*** Opening ENTRIES SHOWN ***

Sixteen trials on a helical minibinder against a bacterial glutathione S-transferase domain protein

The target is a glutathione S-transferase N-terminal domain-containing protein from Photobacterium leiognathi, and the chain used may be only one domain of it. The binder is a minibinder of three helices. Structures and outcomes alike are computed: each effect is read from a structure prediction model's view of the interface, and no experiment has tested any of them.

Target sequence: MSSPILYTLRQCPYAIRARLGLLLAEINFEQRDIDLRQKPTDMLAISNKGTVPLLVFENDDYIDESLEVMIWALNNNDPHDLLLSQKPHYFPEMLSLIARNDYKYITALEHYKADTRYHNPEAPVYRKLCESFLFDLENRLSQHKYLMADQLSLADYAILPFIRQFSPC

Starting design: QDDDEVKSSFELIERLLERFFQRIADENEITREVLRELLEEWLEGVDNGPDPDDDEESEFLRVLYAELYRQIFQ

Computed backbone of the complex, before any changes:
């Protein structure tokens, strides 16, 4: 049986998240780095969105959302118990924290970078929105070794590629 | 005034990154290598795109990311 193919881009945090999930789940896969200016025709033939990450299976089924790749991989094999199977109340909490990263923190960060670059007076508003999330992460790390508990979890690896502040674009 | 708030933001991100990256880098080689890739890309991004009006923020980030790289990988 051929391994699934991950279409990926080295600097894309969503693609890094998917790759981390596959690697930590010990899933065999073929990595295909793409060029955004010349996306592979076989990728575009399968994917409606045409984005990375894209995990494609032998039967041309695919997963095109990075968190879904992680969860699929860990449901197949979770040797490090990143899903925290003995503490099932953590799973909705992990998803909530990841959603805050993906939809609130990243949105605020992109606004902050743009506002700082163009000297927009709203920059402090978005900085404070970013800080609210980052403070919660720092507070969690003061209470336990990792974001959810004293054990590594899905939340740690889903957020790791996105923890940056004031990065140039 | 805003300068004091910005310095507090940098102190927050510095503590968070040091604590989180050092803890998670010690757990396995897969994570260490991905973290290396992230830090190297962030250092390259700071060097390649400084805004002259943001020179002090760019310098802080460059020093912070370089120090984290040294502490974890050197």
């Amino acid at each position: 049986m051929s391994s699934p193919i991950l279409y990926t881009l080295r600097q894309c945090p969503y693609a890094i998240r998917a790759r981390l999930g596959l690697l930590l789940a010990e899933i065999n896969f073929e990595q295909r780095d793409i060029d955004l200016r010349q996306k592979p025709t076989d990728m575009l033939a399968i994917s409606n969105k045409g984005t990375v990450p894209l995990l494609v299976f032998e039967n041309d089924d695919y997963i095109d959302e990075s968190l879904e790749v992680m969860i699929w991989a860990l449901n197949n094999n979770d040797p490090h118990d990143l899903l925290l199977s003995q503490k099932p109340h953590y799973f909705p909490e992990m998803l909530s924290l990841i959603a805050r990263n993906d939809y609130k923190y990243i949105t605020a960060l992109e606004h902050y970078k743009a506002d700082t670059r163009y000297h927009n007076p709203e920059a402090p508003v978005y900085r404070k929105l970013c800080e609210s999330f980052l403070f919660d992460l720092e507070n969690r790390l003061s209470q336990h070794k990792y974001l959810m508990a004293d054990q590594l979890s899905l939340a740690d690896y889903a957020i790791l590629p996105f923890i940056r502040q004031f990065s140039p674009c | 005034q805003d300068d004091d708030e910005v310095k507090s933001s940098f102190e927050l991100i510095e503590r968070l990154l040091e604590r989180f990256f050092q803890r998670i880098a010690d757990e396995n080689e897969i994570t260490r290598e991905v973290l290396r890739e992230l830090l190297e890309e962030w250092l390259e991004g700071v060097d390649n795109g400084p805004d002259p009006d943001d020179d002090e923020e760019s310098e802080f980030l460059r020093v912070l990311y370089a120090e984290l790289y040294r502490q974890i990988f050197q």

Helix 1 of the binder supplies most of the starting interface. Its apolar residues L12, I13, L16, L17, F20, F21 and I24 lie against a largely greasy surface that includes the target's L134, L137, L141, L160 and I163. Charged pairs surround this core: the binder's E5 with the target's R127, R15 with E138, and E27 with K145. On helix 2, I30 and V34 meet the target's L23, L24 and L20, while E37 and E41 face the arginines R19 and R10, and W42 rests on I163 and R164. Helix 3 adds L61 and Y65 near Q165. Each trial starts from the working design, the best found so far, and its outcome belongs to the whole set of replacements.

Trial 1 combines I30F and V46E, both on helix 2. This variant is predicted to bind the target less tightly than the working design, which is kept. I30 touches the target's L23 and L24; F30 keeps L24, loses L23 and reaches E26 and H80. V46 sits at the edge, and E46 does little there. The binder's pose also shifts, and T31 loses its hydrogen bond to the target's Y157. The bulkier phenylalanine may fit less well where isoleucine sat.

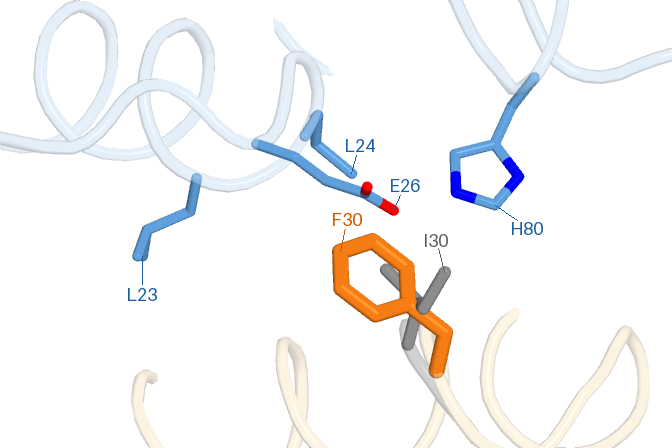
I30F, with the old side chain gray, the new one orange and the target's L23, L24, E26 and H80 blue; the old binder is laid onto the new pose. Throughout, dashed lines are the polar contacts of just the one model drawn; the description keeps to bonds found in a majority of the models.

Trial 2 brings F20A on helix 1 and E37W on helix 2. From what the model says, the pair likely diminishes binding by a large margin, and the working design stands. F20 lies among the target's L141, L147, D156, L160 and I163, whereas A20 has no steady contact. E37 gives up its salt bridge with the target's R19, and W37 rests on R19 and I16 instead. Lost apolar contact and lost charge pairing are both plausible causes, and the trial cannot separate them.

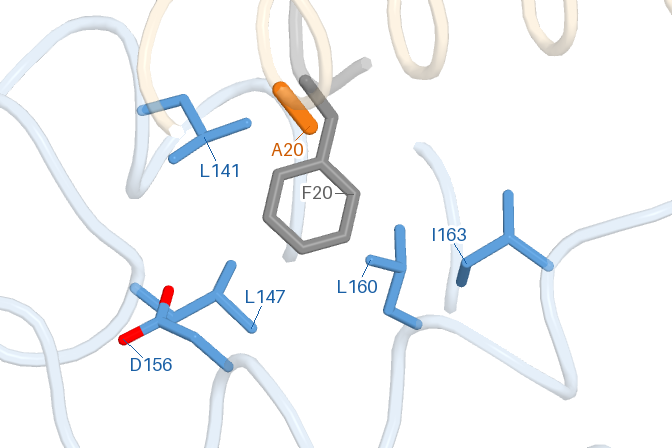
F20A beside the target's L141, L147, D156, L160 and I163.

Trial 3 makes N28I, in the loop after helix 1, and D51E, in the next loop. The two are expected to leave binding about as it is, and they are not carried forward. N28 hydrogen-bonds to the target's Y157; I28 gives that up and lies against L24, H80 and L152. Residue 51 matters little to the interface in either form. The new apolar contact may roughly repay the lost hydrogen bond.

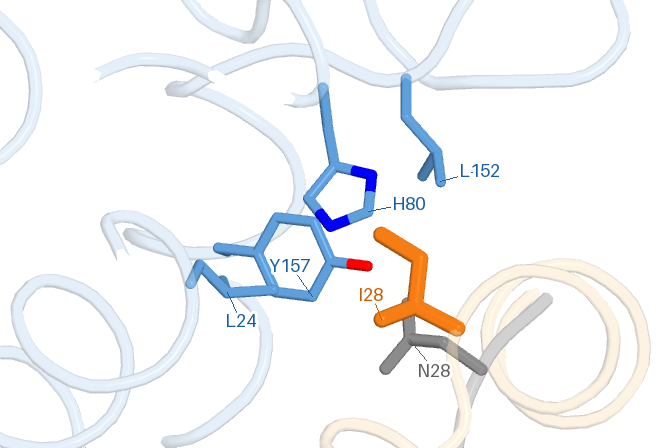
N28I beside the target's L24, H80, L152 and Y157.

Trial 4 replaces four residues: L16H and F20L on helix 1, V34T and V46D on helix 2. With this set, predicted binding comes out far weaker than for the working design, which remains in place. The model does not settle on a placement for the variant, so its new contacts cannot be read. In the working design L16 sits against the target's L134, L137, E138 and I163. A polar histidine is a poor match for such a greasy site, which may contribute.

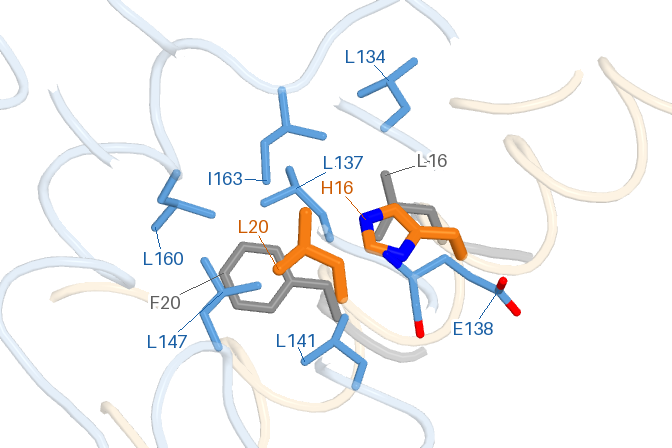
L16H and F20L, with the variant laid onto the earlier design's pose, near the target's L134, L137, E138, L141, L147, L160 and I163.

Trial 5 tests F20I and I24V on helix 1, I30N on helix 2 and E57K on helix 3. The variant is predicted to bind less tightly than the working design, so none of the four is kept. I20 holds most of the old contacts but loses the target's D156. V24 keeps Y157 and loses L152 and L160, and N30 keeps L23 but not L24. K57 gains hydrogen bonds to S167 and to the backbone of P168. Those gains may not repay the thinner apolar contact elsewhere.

*** Closing ENTRIES SHOWN ***

» **ASSIGNED TASK**
How many of the lines in the listing hold "domain"? Only the number should be given.

» **SOLUTION FOR THIS EXERCISE**
2